Assignment: What do the lines from the top of the data through the line with "A binder on" say? Quote them exactly and include both ends.

····················

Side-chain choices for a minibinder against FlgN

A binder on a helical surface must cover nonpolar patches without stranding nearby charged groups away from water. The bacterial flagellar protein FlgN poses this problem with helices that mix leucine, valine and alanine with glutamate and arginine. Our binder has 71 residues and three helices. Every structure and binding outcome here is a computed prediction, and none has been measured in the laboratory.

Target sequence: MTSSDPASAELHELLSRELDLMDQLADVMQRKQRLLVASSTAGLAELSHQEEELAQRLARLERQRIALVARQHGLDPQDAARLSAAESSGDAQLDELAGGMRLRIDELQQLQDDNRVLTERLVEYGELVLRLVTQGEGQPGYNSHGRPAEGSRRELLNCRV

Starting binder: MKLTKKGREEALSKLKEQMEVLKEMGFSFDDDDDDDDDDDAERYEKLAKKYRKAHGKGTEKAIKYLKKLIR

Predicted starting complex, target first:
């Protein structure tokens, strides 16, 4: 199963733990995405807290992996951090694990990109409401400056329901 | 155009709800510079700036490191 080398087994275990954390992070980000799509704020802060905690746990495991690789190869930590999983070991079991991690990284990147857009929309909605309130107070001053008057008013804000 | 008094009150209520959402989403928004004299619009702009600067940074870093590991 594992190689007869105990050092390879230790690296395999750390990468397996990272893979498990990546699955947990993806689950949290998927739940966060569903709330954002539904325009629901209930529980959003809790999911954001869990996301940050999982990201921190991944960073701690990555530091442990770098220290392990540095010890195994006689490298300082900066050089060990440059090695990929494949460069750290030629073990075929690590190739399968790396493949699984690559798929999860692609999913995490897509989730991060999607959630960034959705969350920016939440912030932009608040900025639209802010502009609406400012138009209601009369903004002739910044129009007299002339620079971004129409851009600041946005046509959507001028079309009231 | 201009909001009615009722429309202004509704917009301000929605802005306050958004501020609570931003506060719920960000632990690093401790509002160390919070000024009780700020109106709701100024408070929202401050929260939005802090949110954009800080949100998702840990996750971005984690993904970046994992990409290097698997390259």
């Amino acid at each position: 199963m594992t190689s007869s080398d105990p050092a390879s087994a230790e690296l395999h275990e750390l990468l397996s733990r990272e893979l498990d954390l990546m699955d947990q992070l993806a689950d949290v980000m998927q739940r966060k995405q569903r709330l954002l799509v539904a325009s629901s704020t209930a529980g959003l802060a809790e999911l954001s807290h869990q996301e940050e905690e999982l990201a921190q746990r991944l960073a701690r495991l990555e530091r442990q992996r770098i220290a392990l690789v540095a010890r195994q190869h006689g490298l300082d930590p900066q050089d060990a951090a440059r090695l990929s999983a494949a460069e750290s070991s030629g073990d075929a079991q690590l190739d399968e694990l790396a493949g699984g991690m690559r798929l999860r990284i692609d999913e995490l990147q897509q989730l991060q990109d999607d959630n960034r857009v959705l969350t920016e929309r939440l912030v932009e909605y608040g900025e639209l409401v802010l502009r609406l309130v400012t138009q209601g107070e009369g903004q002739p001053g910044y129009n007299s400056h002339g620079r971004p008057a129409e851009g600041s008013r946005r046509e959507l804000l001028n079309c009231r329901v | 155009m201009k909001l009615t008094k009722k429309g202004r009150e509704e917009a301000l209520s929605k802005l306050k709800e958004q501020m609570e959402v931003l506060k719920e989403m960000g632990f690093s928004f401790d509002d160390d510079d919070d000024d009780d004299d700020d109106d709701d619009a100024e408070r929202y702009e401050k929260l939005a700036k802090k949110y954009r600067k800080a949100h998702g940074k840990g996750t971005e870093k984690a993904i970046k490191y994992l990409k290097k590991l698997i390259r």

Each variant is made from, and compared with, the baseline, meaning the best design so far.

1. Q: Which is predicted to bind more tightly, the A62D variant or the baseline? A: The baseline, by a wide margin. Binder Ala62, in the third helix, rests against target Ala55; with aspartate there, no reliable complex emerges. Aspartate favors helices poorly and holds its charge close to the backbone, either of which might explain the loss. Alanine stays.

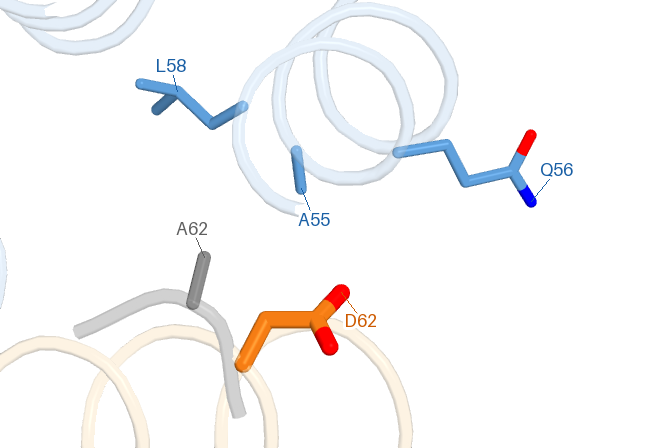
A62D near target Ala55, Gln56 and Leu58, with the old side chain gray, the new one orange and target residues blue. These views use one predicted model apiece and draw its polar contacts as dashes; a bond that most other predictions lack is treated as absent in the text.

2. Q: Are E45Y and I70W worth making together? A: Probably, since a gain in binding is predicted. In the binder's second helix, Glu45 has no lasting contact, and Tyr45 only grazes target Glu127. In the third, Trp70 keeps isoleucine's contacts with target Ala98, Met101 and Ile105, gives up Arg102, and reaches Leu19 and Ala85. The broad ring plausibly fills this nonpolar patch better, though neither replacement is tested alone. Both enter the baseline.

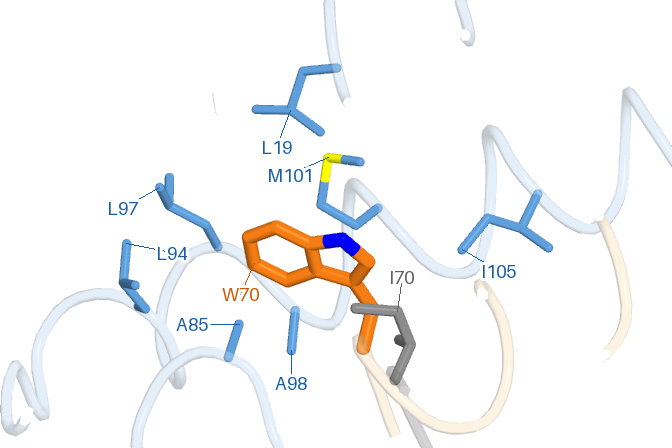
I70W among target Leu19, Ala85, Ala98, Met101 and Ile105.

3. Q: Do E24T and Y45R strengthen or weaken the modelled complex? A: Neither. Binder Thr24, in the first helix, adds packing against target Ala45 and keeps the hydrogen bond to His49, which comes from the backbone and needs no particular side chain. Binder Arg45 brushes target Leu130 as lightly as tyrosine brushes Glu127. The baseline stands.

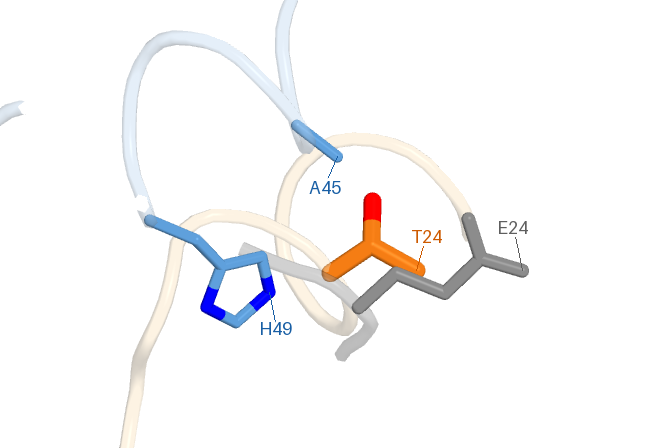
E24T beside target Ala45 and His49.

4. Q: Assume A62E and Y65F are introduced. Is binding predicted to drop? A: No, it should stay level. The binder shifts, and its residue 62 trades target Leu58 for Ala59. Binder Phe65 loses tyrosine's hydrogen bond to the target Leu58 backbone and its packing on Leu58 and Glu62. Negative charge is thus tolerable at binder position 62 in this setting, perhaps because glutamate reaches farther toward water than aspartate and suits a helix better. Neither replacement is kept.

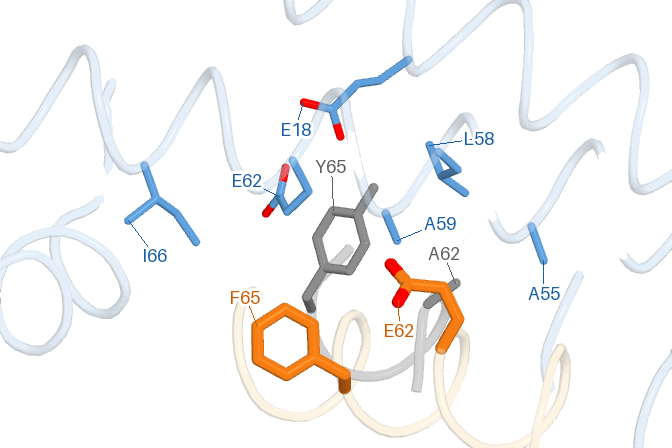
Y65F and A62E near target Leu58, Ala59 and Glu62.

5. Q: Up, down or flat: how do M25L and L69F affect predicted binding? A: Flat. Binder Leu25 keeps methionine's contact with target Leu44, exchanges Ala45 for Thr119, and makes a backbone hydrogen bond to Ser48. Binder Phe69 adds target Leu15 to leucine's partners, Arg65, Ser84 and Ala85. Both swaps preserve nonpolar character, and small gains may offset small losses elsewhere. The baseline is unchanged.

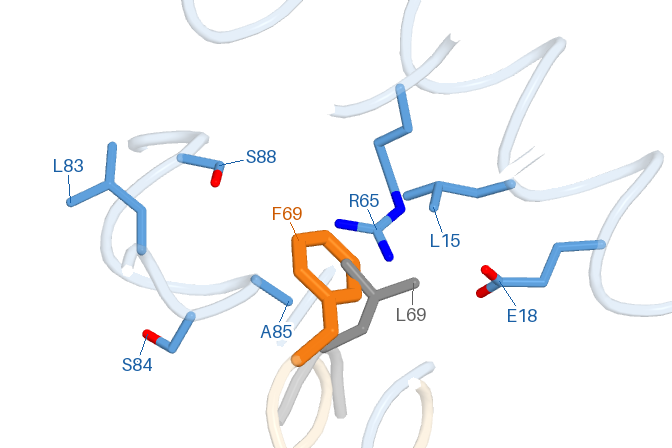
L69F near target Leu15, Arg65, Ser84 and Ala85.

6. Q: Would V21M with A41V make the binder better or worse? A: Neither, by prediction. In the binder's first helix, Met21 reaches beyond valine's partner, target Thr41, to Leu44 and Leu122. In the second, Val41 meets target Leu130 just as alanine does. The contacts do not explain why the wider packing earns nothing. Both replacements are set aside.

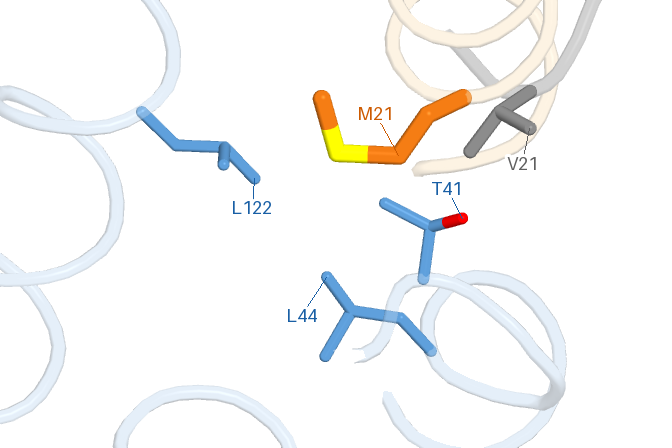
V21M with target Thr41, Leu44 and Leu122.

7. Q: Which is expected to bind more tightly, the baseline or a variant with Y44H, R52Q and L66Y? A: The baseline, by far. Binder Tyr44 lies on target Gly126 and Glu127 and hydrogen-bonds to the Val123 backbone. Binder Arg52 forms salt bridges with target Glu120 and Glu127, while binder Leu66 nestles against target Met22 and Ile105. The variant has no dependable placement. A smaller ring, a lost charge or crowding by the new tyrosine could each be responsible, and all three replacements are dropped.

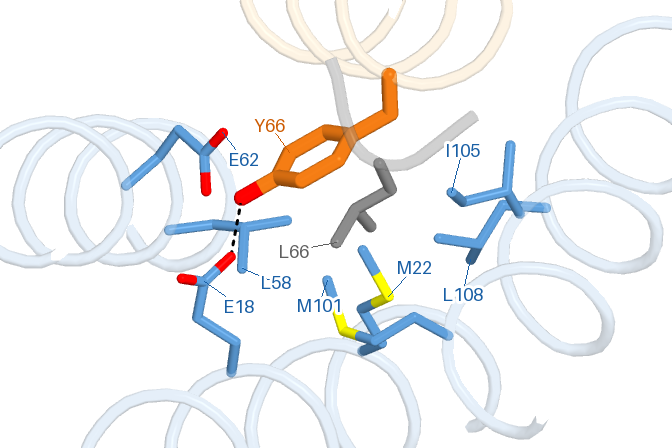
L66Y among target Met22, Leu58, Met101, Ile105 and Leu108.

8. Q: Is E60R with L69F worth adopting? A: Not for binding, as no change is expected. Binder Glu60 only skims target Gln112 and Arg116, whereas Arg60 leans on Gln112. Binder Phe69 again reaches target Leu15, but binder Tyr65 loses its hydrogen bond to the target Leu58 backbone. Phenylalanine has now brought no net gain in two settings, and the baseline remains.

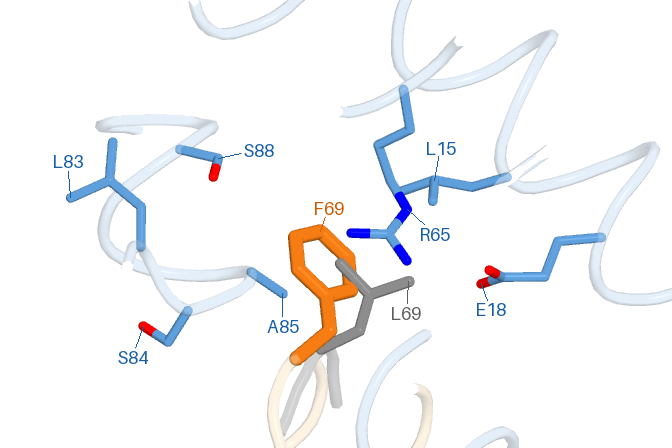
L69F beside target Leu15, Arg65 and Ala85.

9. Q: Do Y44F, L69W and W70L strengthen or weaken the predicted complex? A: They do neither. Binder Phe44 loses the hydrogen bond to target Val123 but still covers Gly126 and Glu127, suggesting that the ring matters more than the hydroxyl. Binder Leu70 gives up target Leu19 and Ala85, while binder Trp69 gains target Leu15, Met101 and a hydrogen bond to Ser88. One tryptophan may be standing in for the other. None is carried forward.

····················

Exercise answer:
Side-chain choices for a minibinder against FlgN

A binder on a helical surface must cover nonpolar patches without stranding nearby charged groups away from water. The bacterial flagellar protein FlgN poses this problem with helices that mix leucine, valine and alanine with glutamate and arginine. Our binder has 71 residues and three helices. Every structure and binding outcome here is a computed prediction, and none has been measured in the laboratory.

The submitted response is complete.